Chambre Sociale, 25 avril 2023 — 21/02135
Texte intégral
ARRET N° 23/
FD/SMG
COUR D'APPEL DE BESANCON
ARRET DU 25 AVRIL 2023
CHAMBRE SOCIALE
Audience publique
du 28 février 2023
N° de rôle : N° RG 21/02135 - N° Portalis DBVG-V-B7F-EONN
S/appel d'une décision
du Conseil de Prud'hommes - Formation paritaire de DOLE
en date du 02 novembre 2021
Code affaire : 80P
Demande de paiement de créances salariales sans contestation du motif de la rupture du contrat de travail
APPELANTE
Madame [P] [G], demeurant [Adresse 1] - Chez Mr et Mme [M] [L] - [Localité 2]

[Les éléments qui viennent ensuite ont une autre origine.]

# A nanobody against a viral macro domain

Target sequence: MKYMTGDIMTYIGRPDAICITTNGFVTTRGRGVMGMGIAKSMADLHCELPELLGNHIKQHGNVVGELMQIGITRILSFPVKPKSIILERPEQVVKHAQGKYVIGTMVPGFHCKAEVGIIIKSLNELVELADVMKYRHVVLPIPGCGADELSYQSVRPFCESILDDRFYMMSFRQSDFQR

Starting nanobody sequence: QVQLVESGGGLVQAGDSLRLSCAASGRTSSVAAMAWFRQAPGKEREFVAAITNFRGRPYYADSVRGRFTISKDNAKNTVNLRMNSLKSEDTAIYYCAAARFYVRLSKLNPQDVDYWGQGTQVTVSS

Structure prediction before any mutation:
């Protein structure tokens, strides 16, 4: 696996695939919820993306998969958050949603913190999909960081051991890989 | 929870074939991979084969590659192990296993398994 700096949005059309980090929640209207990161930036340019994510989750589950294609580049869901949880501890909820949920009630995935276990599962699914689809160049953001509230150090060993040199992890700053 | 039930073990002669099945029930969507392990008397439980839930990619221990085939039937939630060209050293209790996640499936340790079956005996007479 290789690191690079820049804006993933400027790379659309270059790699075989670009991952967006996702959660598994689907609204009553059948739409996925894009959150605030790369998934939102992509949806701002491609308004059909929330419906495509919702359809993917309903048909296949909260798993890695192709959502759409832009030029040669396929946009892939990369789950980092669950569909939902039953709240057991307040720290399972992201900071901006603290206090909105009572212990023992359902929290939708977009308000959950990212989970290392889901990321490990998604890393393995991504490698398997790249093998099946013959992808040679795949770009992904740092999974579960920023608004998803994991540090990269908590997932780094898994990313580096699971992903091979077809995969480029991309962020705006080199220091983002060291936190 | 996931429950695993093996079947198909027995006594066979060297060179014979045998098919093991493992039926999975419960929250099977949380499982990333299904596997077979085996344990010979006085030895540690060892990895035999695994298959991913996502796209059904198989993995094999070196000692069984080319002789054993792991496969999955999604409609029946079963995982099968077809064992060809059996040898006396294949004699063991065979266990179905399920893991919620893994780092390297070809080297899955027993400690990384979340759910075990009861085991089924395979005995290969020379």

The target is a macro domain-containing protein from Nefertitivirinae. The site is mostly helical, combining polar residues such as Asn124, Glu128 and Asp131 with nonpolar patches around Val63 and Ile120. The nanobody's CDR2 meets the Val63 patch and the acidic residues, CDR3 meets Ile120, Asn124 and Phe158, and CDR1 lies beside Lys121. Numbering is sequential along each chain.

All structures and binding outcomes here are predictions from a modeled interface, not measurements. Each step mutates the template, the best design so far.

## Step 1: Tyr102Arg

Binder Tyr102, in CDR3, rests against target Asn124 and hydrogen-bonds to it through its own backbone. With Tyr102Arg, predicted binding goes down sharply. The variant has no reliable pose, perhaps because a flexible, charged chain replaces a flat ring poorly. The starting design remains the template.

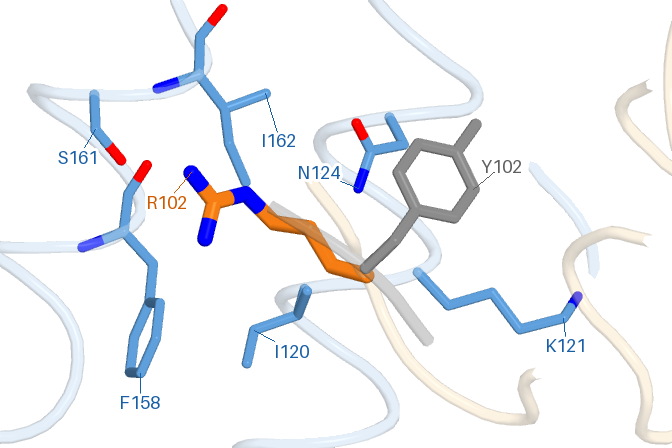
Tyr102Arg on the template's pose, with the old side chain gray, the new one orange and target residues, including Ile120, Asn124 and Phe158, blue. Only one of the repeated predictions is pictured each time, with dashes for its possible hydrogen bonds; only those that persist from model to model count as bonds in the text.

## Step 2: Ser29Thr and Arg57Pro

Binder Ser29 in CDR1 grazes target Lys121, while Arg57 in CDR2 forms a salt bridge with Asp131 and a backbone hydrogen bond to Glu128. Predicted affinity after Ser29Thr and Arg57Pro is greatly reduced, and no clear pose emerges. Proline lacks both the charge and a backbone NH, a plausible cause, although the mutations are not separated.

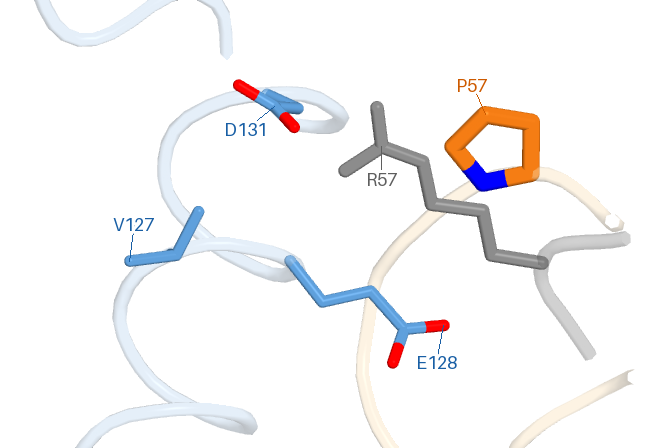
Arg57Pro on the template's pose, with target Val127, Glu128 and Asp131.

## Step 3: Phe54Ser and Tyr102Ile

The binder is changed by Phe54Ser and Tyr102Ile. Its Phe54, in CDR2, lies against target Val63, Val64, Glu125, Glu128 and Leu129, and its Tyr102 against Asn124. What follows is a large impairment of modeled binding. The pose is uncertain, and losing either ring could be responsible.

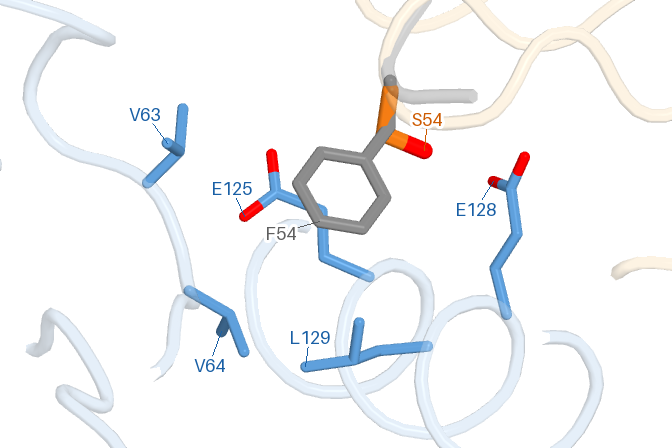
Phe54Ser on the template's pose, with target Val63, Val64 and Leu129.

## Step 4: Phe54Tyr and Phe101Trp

(bénéficie d'une aide juridictionnelle Totale numéro 2022/00054 du 03/02/2022 accordée par le bureau d'aide juridictionnelle de BESANCON)
Représentée par Maître Françoise PEQUIGNOT, avocat au barreau de BESANCON
INTIME
Monsieur [B] [U], demeurant [Adresse 4]
Représenté par Maître Aurélie DEGOURNAY, avocat au barreau du JURA
COMPOSITION DE LA COUR :
Lors des débats du 28 Février 2023 :
Monsieur Christophe ESTEVE, Président de Chambre
Madame Bénédicte UGUEN-LAITHIER, Conseiller
Madame Florence DOMENEGO, Conseiller
qui en ont délibéré,
Monsieur [D] [H], directeur de greffe lors des débats et par Madame MERSON GREDLER, Greffière, lors de la mise à disposition.
Les parties ont été avisées de ce que l'arrêt sera rendu le 25 avril 2023 par mise à disposition au greffe.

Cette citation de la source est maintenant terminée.